- [TASK BRIEF]: With every line kept intact, print the entries that appear below.

(MATERIAL FOR THIS TASK begins)

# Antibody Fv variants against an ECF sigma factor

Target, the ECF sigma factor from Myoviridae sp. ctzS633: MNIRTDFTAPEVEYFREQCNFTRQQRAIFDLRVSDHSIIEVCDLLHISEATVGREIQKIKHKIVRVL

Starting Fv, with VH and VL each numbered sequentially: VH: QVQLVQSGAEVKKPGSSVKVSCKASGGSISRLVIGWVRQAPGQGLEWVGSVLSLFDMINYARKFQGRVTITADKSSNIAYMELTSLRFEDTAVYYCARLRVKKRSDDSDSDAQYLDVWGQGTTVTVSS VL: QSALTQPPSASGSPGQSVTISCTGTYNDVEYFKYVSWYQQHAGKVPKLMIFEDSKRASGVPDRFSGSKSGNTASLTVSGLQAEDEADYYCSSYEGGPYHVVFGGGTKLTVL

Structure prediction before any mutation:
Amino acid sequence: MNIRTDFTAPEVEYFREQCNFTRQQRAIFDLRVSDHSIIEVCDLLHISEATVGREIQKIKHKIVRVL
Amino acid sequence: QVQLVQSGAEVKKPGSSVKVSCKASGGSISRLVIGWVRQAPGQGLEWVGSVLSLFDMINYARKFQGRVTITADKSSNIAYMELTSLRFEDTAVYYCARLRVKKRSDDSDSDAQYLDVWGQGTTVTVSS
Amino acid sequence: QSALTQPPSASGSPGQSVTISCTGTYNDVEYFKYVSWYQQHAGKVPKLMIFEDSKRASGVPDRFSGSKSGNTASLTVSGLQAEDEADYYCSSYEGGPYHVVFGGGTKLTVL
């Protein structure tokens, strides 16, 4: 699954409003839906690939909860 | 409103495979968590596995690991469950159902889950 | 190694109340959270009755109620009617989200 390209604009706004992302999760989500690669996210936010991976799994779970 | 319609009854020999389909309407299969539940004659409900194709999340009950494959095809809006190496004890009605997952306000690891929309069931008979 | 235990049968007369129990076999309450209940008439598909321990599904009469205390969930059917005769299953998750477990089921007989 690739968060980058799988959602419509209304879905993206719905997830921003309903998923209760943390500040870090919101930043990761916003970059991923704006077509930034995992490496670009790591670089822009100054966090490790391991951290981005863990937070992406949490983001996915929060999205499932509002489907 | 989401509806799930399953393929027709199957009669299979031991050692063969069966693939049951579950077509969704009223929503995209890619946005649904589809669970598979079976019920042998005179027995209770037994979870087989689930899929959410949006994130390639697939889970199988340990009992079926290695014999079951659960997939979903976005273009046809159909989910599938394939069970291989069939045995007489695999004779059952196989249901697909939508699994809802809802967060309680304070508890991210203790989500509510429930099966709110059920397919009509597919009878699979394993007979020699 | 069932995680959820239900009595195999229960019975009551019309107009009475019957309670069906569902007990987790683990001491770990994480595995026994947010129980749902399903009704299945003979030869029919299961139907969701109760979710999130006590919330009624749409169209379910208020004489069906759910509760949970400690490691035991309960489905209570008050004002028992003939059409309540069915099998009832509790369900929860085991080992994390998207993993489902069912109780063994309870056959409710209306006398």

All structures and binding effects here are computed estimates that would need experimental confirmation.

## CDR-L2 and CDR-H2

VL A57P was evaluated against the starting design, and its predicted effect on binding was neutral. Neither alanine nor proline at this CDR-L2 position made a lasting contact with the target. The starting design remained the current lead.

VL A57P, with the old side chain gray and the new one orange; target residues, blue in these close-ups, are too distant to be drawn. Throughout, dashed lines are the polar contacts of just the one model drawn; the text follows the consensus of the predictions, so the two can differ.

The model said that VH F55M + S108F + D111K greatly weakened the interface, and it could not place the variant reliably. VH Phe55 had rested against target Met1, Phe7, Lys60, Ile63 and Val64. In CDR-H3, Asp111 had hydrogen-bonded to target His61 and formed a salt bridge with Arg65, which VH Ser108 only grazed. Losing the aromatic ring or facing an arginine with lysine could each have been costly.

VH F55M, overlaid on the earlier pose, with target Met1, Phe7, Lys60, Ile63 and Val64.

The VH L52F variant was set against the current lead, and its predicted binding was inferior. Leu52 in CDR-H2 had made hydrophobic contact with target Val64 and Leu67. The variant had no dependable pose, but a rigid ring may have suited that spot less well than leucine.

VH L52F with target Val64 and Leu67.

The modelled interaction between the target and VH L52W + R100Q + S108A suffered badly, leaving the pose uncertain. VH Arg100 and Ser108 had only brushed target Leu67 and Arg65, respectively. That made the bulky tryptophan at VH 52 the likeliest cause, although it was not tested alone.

(MATERIAL FOR THIS TASK ends)

- [ANSWER TO THIS TASK]:
# Antibody Fv variants against an ECF sigma factor

Target, the ECF sigma factor from Myoviridae sp. ctzS633: MNIRTDFTAPEVEYFREQCNFTRQQRAIFDLRVSDHSIIEVCDLLHISEATVGREIQKIKHKIVRVL

Starting Fv, with VH and VL each numbered sequentially: VH: QVQLVQSGAEVKKPGSSVKVSCKASGGSISRLVIGWVRQAPGQGLEWVGSVLSLFDMINYARKFQGRVTITADKSSNIAYMELTSLRFEDTAVYYCARLRVKKRSDDSDSDAQYLDVWGQGTTVTVSS VL: QSALTQPPSASGSPGQSVTISCTGTYNDVEYFKYVSWYQQHAGKVPKLMIFEDSKRASGVPDRFSGSKSGNTASLTVSGLQAEDEADYYCSSYEGGPYHVVFGGGTKLTVL

Structure prediction before any mutation:
Amino acid sequence: MNIRTDFTAPEVEYFREQCNFTRQQRAIFDLRVSDHSIIEVCDLLHISEATVGREIQKIKHKIVRVL
Amino acid sequence: QVQLVQSGAEVKKPGSSVKVSCKASGGSISRLVIGWVRQAPGQGLEWVGSVLSLFDMINYARKFQGRVTITADKSSNIAYMELTSLRFEDTAVYYCARLRVKKRSDDSDSDAQYLDVWGQGTTVTVSS
Amino acid sequence: QSALTQPPSASGSPGQSVTISCTGTYNDVEYFKYVSWYQQHAGKVPKLMIFEDSKRASGVPDRFSGSKSGNTASLTVSGLQAEDEADYYCSSYEGGPYHVVFGGGTKLTVL
């Protein structure tokens, strides 16, 4: 699954409003839906690939909860 | 409103495979968590596995690991469950159902889950 | 190694109340959270009755109620009617989200 390209604009706004992302999760989500690669996210936010991976799994779970 | 319609009854020999389909309407299969539940004659409900194709999340009950494959095809809006190496004890009605997952306000690891929309069931008979 | 235990049968007369129990076999309450209940008439598909321990599904009469205390969930059917005769299953998750477990089921007989 690739968060980058799988959602419509209304879905993206719905997830921003309903998923209760943390500040870090919101930043990761916003970059991923704006077509930034995992490496670009790591670089822009100054966090490790391991951290981005863990937070992406949490983001996915929060999205499932509002489907 | 989401509806799930399953393929027709199957009669299979031991050692063969069966693939049951579950077509969704009223929503995209890619946005649904589809669970598979079976019920042998005179027995209770037994979870087989689930899929959410949006994130390639697939889970199988340990009992079926290695014999079951659960997939979903976005273009046809159909989910599938394939069970291989069939045995007489695999004779059952196989249901697909939508699994809802809802967060309680304070508890991210203790989500509510429930099966709110059920397919009509597919009878699979394993007979020699 | 069932995680959820239900009595195999229960019975009551019309107009009475019957309670069906569902007990987790683990001491770990994480595995026994947010129980749902399903009704299945003979030869029919299961139907969701109760979710999130006590919330009624749409169209379910208020004489069906759910509760949970400690490691035991309960489905209570008050004002028992003939059409309540069915099998009832509790369900929860085991080992994390998207993993489902069912109780063994309870056959409710209306006398």

All structures and binding effects here are computed estimates that would need experimental confirmation.

## CDR-L2 and CDR-H2

VL A57P was evaluated against the starting design, and its predicted effect on binding was neutral. Neither alanine nor proline at this CDR-L2 position made a lasting contact with the target. The starting design remained the current lead.

VL A57P, with the old side chain gray and the new one orange; target residues, blue in these close-ups, are too distant to be drawn. Throughout, dashed lines are the polar contacts of just the one model drawn; the text follows the consensus of the predictions, so the two can differ.

The model said that VH F55M + S108F + D111K greatly weakened the interface, and it could not place the variant reliably. VH Phe55 had rested against target Met1, Phe7, Lys60, Ile63 and Val64. In CDR-H3, Asp111 had hydrogen-bonded to target His61 and formed a salt bridge with Arg65, which VH Ser108 only grazed. Losing the aromatic ring or facing an arginine with lysine could each have been costly.

VH F55M, overlaid on the earlier pose, with target Met1, Phe7, Lys60, Ile63 and Val64.

The VH L52F variant was set against the current lead, and its predicted binding was inferior. Leu52 in CDR-H2 had made hydrophobic contact with target Val64 and Leu67. The variant had no dependable pose, but a rigid ring may have suited that spot less well than leucine.

VH L52F with target Val64 and Leu67.

The modelled interaction between the target and VH L52W + R100Q + S108A suffered badly, leaving the pose uncertain. VH Arg100 and Ser108 had only brushed target Leu67 and Arg65, respectively. That made the bulky tryptophan at VH 52 the likeliest cause, although it was not tested alone.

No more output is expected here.